PMI data is a summary of market conditions gathered through surveying senior executives in key industries about their expectations for a number of factors including new orders, production and employment.
With the number of coronavirus cases rising, there could also be more trouble ahead if there are further lockdowns, especially for small business owners.
“The focus is much more on how employment is going to hold up in a prolonged lockdown or extended period of uncertainties of lockdown due to outbreaks.
“So I think the service sector is not only facing a short-term pressure from a three-week lockdown from Shenzhen or a one-week lockdown from Shanghai, but facing much more pressure from the uncertainty that’s going down the road with current set of Covid management policies,” Ms Liu said.
While some companies in Shanghai have decided to close during the lockdown, others in industries like financial services and car manufacturing have implemented so-called “closed-loop” systems, according to Ms Liu.
Essentially, this means that employees have to live as well as work at their offices or factories.
“Imagine what happened in the Winter Olympics. It was also a closed-loop management, just to ensure that things within the bubble works operationally normal, and that they isolate people from outside or from the rest of China.”

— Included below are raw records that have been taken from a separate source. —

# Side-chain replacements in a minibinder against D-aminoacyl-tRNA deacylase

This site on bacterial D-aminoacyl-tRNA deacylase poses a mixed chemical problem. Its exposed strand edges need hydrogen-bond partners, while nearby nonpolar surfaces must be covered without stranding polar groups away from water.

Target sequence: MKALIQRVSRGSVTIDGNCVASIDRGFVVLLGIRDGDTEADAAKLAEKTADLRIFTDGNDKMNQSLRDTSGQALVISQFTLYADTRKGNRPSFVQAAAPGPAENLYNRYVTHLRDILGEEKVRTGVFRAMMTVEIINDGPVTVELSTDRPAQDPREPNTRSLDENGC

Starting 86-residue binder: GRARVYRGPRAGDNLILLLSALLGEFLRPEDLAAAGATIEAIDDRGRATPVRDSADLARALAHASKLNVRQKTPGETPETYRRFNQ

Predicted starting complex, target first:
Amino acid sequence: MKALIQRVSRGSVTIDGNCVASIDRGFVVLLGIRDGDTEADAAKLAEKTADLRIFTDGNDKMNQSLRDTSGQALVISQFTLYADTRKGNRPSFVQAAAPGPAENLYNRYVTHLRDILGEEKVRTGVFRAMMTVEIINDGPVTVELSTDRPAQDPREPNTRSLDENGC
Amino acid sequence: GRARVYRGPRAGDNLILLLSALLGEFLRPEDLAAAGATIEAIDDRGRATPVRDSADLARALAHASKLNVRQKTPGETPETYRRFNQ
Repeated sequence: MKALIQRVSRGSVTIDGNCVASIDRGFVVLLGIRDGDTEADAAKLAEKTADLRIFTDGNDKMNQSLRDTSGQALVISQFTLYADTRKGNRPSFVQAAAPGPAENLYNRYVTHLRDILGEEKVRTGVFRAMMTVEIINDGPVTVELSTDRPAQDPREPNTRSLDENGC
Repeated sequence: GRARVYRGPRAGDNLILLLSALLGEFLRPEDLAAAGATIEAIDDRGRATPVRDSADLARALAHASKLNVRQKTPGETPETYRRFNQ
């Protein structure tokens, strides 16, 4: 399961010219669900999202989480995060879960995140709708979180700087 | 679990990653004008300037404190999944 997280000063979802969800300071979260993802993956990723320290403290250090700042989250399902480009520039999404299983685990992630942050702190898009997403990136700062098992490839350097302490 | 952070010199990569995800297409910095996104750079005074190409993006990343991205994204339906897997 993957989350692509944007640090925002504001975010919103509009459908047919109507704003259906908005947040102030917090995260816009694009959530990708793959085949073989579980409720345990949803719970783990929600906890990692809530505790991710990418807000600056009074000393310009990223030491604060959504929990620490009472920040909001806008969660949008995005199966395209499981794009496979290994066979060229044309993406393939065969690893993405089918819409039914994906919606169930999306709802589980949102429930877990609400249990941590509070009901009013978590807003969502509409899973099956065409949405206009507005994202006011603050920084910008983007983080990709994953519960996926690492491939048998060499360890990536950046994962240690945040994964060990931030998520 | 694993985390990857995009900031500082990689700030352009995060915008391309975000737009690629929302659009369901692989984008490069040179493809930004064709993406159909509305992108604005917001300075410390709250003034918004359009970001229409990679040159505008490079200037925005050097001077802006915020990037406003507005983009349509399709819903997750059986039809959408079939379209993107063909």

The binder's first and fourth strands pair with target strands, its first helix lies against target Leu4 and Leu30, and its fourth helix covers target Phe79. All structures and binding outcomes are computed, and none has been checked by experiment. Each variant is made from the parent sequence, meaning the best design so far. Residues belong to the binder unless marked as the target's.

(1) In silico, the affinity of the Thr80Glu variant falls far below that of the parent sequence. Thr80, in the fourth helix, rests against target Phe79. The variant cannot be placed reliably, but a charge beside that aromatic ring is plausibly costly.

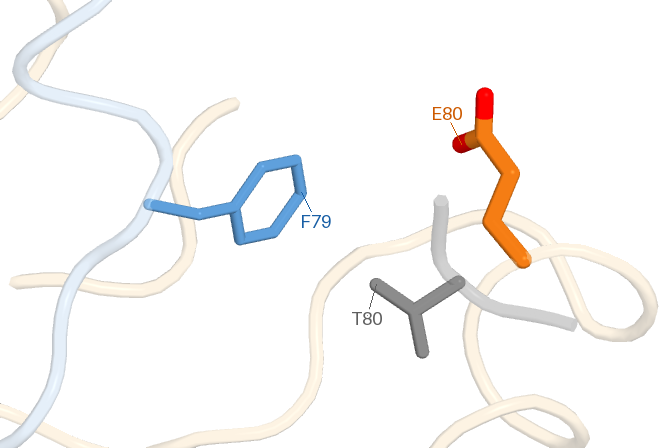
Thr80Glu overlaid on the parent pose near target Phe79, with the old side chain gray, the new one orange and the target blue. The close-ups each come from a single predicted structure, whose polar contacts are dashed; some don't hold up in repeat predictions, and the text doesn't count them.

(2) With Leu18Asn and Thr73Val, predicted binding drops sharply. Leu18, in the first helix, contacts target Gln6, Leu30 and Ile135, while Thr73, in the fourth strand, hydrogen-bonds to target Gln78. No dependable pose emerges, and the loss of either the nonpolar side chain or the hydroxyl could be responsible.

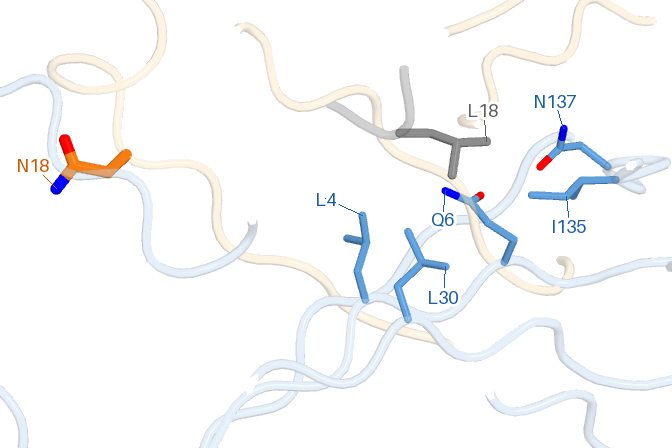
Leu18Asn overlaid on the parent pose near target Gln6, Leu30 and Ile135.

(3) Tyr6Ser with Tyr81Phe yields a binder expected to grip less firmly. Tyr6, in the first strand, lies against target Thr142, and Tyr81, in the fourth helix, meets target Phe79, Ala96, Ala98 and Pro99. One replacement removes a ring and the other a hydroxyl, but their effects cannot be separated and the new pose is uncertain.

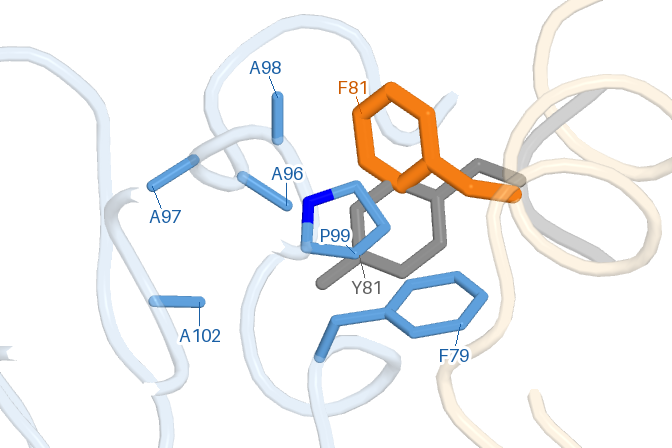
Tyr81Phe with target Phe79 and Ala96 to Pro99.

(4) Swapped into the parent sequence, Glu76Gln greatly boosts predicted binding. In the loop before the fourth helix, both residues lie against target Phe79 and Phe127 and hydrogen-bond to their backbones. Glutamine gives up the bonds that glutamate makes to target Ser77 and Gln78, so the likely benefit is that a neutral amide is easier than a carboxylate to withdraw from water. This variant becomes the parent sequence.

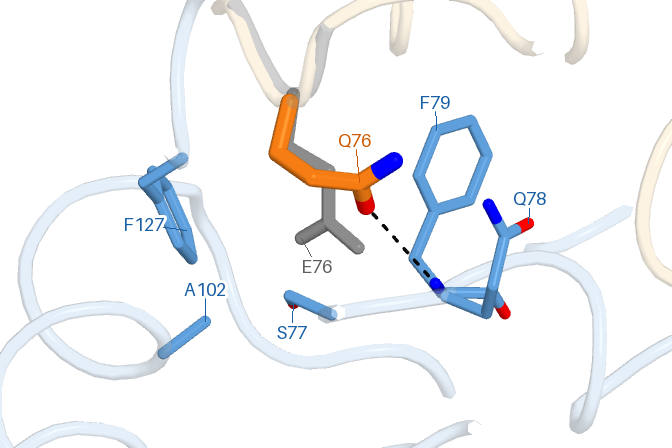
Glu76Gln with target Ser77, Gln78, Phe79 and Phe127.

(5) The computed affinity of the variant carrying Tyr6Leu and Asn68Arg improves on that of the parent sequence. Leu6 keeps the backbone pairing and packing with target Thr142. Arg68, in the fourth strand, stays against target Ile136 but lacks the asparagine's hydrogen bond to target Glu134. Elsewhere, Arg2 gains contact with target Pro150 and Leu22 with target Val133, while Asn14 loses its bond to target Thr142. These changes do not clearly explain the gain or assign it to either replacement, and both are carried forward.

However, Mr Xu points out that it is not a strategy that can be sustained in the long-term.
“There’s a concern that if lockdowns become prolonged and disruptions to the transportation to the supply chain persist, businesses will be unable to source supplies.
“So they are having an impact on road transport. The obvious risk is that Shanghai fails to eliminate the current outbreak quickly,” he said.
Will Beijing stick to the plan?
Even as much of the rest of the world opens borders and eases restrictions, China still looks unlikely to shift away from its strict approach to the coronavirus.
“The policy has been a political source of legitimacy. The low levels of infections and deaths in China are often compared to other countries in the domestic media. As a result, the majority of the population within China still favour the zero-Covid policy, despite the increasing economic costs,” Mr Xu said.
But Ms Liu believes there is a possible silver lining as Beijing has pledged to support the economy to meet its ambitious growth target.
“The government has been responsive with a set of easing policies from both fiscal and monetary front.
“That will hopefully stabilise the domestic growth momentum for this for the time being, and to ensure China’s smooth running of the supply chain to minimise the global interruption of supply chain at this short term,” she said.